A few suggestions by neighborhood activists on how to save money weren’t addressed directly, however.
- One of the very first speakers, Nell Carmichael of the Bouligny Improvement Association, suggested cuts to the perks for city employees such as cell phones and take-home cars, as well as to the public-relations department.
- Tim Garrett of the State Street Drive neighborhood suggested that fewer tax and fee exemptions be allowed for nonprofits, schools and large entities such as the Audubon Institute: “I’d rather see them double the number of ratepayers than double our rates,” he said of the Sewerage and Water Board.
The Hester interruptions
If residents’ questions and the mayor’s responses were the main act Monday night, there was a significant sideshow about halfway through it.
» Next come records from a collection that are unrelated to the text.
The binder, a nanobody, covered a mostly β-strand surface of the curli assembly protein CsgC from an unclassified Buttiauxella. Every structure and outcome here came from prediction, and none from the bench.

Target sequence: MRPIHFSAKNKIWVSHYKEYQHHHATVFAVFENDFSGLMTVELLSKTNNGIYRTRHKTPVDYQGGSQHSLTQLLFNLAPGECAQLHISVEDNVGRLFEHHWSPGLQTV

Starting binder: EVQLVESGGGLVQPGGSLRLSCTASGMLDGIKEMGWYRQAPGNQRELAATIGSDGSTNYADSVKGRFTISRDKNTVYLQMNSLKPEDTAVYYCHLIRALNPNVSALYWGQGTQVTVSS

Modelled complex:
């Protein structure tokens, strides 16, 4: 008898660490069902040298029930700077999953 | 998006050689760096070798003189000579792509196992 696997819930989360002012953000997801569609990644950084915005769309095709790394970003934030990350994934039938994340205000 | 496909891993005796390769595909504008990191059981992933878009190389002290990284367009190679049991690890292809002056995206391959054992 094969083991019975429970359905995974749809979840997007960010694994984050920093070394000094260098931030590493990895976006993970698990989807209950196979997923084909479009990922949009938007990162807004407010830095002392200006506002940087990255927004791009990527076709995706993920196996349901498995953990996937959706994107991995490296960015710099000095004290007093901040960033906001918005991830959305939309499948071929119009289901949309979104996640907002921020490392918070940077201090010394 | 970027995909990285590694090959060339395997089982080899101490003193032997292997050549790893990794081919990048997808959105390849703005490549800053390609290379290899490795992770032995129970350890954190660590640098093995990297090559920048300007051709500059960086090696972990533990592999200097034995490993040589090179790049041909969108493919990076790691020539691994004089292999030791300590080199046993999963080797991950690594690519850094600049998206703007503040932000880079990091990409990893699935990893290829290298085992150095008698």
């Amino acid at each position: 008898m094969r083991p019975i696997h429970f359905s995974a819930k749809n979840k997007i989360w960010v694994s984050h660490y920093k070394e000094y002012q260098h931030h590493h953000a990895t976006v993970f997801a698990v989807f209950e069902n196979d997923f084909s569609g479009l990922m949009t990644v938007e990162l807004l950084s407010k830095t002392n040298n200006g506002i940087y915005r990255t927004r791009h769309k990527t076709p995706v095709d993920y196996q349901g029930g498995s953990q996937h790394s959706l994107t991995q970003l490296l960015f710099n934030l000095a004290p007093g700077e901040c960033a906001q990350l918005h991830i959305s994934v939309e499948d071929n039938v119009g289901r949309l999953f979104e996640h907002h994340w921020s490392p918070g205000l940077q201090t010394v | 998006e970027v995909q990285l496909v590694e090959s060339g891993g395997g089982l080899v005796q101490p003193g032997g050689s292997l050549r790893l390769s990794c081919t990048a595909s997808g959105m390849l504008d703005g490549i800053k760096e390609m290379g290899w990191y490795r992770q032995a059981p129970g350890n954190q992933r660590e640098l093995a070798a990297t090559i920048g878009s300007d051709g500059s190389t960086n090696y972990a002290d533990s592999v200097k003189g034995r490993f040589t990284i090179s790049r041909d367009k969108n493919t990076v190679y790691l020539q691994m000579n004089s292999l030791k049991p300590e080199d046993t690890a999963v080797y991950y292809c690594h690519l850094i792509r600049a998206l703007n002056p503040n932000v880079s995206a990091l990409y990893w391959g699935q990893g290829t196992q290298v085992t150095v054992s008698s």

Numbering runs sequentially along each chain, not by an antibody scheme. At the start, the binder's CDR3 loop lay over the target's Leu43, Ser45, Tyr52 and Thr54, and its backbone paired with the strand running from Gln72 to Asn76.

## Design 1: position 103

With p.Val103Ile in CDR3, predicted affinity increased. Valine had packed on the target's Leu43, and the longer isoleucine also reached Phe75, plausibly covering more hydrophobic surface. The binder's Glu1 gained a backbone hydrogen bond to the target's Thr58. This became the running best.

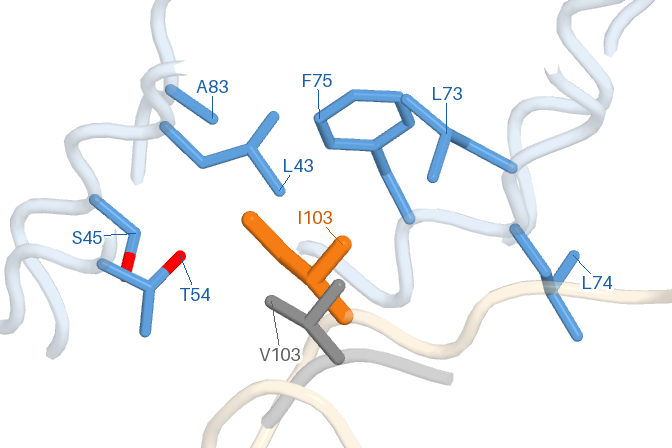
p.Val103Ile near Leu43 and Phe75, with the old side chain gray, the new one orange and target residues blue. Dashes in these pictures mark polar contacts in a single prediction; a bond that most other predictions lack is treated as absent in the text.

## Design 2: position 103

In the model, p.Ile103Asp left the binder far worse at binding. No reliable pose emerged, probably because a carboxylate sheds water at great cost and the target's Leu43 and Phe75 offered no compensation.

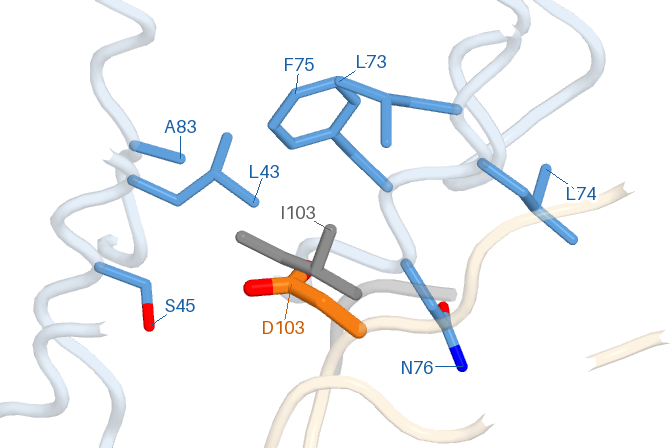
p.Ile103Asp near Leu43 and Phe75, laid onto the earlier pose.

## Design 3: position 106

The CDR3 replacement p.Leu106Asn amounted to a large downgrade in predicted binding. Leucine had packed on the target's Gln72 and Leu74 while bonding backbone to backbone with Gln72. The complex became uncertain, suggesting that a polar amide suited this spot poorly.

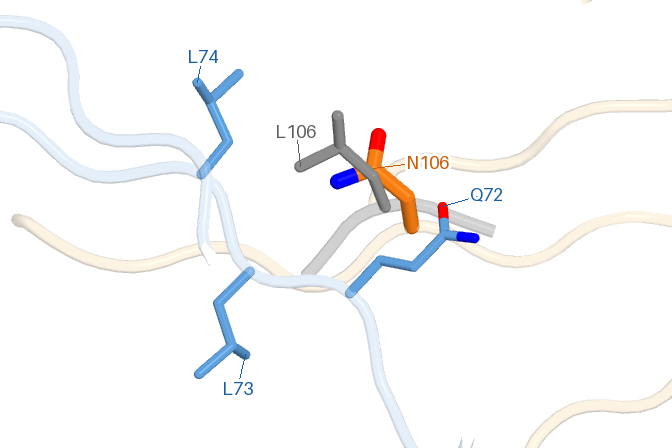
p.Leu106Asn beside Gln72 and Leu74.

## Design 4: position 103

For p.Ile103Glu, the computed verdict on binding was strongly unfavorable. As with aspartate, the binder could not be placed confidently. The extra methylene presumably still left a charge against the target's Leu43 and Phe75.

Well-known local-government critic Sandra Hester began her comment by telling the moderator that he might as well put away his timepiece, because she had no intention of stopping after two minutes, and Landrieu then intervened to tell the audience that they were in charge of stopping Hester when they wanted.
Hester replied that Landrieu’s comments “just extended the time,” as several members of the large crowd began telling Hester to stop talking. “This may be a dog and pony show for them, but it is serious to me,” she said in perhaps her only comment of the evening not about her own speaking time: “It is a tale of two cities, as it always has been.”
The audience began shouting at Hester, and she called them racists, mocking the moderator when he tried to intervene and then handing him the microphone derisively, noting that her powerful voice could fill the auditorium unamplified. After several minutes of an escalating shouting match between her and the audience, she was surrounded by police officers, and the meeting attempted to resume with speakers allowed to ask questions into the microphone over Hester’s discussion with police.
About three people spoke as the disturbance around Hester’s seat continued, until she finally cried out that she wasn’t afraid of the officers’ handcuffs.
“I’m not afraid of jail. They’ve been better people in jail than me,” Hester yelled, as she was led away and the audience broke into applause.